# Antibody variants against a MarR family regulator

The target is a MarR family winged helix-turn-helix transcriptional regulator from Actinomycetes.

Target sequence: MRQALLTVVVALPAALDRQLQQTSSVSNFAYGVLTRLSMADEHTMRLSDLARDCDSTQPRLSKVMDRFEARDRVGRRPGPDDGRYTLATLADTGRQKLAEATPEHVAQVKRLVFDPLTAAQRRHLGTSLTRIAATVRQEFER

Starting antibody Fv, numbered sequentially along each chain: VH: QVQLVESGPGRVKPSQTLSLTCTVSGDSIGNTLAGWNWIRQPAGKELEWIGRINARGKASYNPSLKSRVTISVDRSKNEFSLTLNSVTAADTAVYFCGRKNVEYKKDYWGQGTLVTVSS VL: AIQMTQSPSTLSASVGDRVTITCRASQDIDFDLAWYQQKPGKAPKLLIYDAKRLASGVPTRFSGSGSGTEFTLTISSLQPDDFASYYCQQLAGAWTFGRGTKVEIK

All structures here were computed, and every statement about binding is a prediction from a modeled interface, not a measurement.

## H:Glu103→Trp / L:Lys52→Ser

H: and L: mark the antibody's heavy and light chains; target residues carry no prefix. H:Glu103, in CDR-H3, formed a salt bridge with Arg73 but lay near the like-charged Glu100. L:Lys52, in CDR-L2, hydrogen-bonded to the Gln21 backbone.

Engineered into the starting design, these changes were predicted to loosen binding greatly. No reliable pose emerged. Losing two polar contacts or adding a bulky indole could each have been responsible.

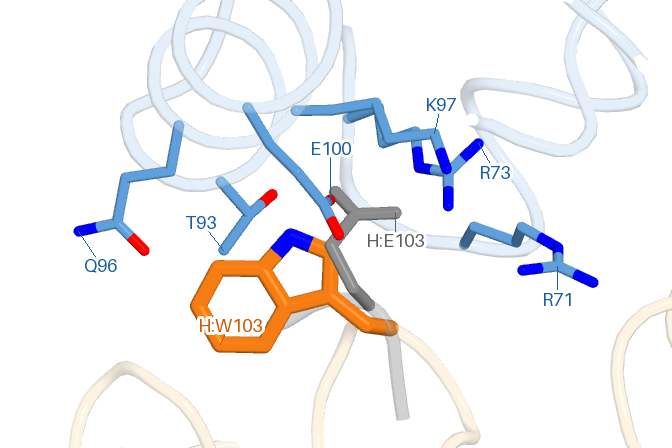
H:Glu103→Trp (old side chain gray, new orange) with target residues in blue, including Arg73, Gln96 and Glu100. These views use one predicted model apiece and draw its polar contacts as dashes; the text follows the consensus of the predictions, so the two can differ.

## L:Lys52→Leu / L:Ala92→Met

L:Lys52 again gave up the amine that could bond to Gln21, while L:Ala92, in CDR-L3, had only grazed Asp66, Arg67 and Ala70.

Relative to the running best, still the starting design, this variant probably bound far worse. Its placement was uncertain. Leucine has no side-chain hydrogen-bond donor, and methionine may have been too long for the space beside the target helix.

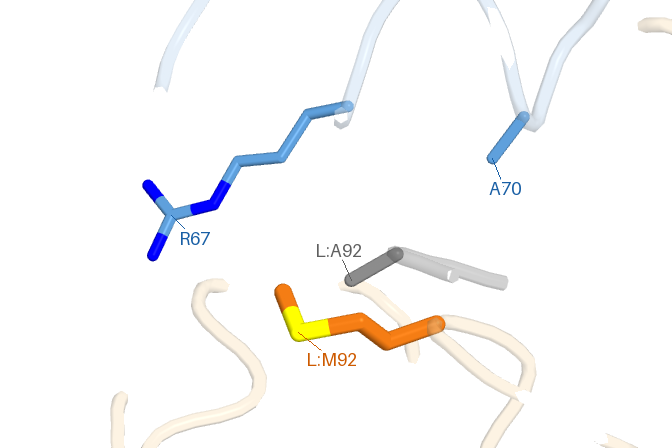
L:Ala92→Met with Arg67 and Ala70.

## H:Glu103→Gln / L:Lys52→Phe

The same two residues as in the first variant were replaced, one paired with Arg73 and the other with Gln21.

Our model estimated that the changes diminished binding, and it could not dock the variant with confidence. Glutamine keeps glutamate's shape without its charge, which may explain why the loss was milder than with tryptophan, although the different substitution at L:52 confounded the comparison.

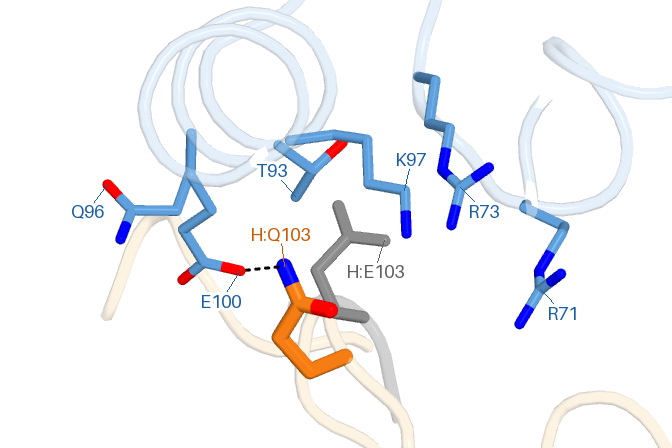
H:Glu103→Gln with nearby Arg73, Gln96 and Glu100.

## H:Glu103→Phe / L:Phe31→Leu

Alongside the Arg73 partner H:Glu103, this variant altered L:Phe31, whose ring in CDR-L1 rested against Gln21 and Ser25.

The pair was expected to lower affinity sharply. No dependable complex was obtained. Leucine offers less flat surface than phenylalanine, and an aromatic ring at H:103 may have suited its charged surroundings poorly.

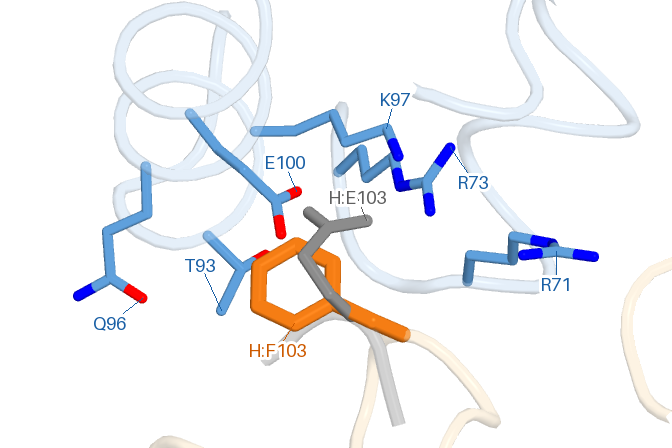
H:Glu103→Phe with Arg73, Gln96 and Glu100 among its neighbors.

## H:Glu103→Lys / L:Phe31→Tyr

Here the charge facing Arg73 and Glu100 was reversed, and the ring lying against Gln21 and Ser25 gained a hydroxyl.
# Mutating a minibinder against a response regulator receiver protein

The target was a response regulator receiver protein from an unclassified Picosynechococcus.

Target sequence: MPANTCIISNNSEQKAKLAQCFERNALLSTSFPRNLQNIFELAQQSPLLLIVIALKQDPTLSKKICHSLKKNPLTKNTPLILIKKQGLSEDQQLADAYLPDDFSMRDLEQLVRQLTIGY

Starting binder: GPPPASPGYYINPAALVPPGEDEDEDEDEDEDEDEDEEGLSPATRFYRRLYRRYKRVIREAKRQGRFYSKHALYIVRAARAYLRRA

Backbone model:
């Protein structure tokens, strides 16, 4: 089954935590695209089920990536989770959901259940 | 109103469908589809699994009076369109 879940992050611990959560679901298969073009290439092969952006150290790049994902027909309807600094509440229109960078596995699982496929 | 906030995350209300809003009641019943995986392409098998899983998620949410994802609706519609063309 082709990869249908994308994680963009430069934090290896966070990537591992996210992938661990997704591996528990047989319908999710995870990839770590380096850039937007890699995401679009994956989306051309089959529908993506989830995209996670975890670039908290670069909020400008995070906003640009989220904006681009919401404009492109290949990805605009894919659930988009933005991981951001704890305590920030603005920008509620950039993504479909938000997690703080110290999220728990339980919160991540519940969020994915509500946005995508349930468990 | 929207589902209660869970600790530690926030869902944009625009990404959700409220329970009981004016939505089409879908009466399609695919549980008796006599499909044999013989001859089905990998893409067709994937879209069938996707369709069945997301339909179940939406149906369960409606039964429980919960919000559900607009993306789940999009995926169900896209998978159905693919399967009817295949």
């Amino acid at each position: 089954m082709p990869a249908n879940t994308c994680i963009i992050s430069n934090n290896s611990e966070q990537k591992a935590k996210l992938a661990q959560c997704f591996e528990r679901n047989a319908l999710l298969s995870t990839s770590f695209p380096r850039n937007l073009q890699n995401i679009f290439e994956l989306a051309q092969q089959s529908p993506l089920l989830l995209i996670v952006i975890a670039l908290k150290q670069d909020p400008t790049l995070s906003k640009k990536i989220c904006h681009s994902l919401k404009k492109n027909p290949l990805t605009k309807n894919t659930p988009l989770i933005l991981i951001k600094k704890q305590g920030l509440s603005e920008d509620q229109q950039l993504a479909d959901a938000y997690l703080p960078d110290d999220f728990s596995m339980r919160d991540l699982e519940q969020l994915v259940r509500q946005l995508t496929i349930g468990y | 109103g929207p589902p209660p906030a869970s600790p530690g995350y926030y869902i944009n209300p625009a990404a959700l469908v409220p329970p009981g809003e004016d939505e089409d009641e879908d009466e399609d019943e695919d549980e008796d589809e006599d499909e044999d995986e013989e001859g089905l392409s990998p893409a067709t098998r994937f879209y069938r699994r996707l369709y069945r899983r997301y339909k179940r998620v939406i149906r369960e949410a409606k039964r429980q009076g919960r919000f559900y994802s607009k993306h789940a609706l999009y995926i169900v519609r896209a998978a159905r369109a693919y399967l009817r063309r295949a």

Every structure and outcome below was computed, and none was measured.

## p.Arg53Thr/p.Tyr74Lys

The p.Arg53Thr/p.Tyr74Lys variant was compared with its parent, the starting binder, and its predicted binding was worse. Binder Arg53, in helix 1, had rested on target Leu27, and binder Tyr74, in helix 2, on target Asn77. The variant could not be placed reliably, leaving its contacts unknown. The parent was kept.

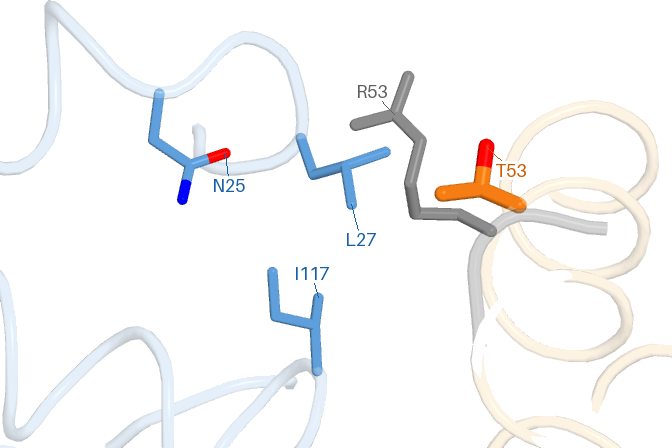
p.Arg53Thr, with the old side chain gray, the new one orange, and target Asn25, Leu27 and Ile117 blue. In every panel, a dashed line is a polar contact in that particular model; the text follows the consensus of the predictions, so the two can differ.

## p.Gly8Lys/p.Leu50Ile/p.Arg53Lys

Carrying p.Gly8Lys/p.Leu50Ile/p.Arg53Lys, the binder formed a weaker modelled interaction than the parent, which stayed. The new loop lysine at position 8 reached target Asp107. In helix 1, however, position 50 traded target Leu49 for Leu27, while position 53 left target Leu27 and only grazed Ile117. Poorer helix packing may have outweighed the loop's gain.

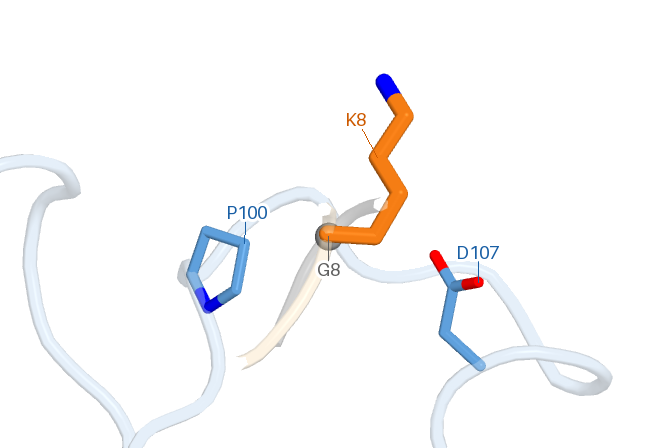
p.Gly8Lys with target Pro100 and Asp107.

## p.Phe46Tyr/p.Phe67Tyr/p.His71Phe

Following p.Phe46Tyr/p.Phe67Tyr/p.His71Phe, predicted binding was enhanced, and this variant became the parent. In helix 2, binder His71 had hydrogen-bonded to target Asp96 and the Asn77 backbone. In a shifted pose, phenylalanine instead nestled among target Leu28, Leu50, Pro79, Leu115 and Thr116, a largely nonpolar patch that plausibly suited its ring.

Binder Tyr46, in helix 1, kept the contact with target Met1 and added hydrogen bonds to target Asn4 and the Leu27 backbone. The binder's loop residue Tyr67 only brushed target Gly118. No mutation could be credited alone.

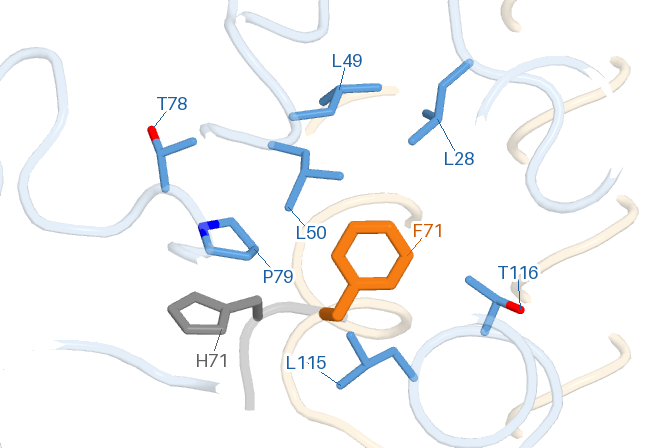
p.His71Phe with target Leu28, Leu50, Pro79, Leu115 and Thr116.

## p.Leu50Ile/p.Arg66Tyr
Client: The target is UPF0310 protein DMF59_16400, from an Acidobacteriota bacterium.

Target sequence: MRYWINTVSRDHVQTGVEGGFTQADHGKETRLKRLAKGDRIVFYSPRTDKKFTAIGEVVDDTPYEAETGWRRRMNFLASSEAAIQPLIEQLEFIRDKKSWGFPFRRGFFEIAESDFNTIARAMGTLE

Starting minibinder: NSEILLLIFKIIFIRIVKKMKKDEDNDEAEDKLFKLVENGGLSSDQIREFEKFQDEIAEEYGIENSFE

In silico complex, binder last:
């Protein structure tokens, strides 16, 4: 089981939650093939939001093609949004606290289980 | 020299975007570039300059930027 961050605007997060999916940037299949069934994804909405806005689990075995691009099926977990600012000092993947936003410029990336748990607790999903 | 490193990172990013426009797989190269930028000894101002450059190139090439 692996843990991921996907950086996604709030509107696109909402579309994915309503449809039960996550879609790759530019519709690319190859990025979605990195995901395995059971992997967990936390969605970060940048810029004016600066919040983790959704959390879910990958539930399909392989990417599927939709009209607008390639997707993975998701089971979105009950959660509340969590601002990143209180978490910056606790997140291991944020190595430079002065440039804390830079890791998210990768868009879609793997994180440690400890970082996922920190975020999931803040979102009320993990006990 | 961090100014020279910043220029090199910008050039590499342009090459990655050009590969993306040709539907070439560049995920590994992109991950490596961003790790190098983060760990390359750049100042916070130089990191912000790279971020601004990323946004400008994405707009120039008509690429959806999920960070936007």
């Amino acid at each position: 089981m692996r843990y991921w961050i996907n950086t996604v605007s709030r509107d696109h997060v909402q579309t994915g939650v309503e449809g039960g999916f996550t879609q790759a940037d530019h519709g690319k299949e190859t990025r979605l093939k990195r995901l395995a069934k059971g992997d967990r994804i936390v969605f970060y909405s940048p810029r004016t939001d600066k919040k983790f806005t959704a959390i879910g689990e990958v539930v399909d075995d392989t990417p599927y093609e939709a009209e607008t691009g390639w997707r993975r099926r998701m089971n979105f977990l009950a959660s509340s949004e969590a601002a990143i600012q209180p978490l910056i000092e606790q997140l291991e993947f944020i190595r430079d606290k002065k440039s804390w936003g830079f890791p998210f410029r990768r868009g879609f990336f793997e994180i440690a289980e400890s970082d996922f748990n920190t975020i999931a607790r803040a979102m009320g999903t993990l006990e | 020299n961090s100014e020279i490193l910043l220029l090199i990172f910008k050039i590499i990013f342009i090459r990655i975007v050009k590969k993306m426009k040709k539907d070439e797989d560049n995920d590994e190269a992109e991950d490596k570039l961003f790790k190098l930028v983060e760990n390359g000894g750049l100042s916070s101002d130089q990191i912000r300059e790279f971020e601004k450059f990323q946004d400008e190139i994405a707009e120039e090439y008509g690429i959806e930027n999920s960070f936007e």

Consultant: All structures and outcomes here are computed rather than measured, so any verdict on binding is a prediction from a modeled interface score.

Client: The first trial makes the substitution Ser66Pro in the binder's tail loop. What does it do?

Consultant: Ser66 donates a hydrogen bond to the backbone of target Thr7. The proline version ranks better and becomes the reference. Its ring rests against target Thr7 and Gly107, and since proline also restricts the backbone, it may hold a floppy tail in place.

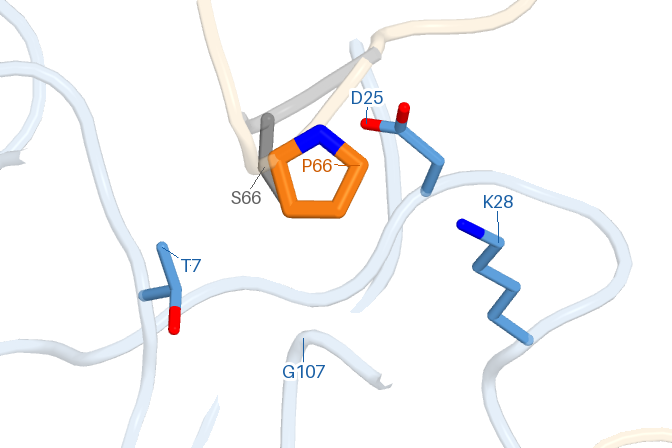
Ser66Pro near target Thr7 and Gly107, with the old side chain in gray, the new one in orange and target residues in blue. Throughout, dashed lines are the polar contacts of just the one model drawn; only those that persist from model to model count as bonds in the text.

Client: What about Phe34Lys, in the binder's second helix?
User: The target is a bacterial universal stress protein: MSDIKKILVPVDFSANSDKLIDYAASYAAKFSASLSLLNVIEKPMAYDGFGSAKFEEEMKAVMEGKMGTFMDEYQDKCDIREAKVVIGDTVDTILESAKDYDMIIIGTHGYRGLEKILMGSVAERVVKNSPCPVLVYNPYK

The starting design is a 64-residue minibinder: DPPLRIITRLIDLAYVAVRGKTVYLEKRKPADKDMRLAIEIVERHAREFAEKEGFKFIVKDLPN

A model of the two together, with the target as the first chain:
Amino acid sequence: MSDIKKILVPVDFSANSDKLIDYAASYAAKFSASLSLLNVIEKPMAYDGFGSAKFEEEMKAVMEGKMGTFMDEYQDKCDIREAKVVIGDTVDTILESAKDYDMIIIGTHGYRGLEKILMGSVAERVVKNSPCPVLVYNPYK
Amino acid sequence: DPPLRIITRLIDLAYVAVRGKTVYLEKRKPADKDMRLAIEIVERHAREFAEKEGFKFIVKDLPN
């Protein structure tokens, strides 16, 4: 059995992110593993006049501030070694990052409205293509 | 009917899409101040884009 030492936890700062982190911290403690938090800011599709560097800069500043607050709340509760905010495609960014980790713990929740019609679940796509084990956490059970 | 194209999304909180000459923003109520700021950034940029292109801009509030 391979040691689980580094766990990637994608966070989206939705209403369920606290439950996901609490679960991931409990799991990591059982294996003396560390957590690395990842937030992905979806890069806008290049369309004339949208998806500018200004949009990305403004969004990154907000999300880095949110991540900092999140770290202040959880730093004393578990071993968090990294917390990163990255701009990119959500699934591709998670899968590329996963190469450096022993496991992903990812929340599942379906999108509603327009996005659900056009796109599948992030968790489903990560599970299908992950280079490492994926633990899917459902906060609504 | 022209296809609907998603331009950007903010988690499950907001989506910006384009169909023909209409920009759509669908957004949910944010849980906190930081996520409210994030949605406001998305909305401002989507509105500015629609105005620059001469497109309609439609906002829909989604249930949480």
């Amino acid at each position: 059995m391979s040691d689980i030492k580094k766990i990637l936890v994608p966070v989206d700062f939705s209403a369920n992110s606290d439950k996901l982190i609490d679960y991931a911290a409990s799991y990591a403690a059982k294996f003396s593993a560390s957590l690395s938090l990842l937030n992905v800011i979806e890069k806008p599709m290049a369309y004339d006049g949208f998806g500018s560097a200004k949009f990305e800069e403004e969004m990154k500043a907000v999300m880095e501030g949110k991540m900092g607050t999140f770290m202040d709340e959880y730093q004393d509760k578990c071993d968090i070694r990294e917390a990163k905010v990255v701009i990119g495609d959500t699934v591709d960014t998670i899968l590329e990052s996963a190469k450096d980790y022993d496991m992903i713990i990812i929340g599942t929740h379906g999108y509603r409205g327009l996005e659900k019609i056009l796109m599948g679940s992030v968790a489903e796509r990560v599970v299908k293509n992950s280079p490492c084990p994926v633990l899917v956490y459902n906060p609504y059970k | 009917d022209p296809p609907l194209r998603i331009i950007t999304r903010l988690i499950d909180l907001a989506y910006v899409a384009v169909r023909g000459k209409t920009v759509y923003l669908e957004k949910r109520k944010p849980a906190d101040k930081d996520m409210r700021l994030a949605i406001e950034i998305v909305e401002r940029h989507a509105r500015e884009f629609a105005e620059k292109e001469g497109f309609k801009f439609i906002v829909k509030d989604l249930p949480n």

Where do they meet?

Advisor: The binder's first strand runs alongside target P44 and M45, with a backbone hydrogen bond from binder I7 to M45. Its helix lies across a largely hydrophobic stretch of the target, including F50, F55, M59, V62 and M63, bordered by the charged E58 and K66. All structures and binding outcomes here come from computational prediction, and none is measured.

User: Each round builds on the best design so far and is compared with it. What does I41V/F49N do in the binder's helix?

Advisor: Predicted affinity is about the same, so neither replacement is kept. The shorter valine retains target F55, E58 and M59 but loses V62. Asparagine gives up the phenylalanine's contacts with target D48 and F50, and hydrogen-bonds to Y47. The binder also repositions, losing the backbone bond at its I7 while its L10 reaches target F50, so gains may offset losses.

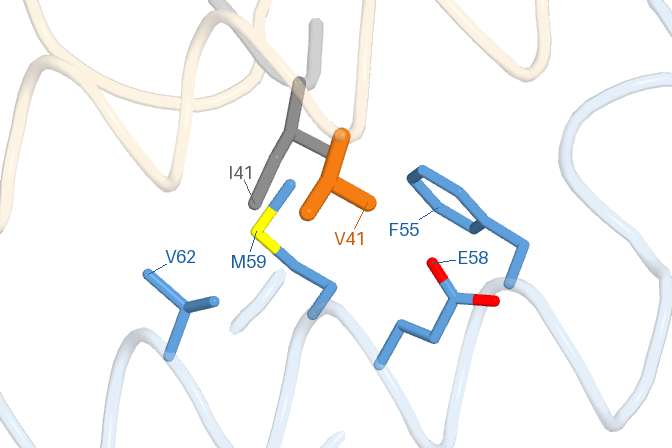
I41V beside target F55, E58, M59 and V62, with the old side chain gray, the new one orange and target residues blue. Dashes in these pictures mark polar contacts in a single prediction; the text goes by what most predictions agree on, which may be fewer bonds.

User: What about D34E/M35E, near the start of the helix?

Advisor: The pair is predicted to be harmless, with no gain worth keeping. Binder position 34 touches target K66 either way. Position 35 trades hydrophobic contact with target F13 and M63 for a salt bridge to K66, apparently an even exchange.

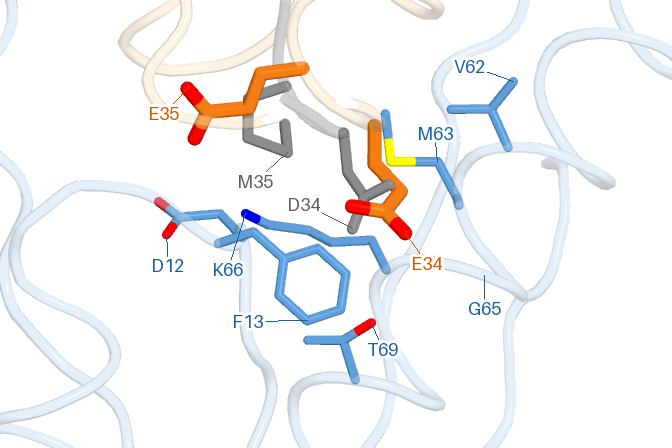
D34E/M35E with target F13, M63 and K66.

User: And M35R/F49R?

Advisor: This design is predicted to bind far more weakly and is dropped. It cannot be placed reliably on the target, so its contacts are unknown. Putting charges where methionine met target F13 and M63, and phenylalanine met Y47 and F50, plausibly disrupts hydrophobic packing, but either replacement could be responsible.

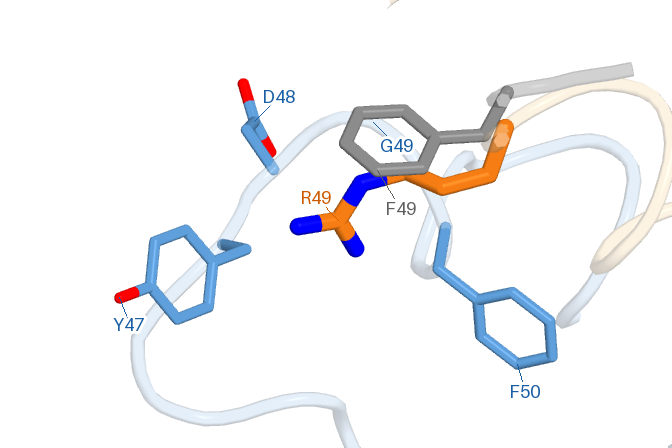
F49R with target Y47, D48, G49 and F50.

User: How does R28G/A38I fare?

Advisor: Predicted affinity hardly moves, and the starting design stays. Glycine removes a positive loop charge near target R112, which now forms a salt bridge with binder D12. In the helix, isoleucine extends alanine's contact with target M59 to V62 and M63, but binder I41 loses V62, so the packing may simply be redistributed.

Required action. Reproduce the lines above starting at the one with "Advisor: The pair" and ending at the one with "Advisor: This design", both included, exactly and with no pictures.

Answer area.
Advisor: The pair is predicted to be harmless, with no gain worth keeping. Binder position 34 touches target K66 either way. Position 35 trades hydrophobic contact with target F13 and M63 for a salt bridge to K66, apparently an even exchange.

D34E/M35E with target F13, M63 and K66.

User: And M35R/F49R?

Advisor: This design is predicted to bind far more weakly and is dropped. It cannot be placed reliably on the target, so its contacts are unknown. Putting charges where methionine met target F13 and M63, and phenylalanine met Y47 and F50, plausibly disrupts hydrophobic packing, but either replacement could be responsible.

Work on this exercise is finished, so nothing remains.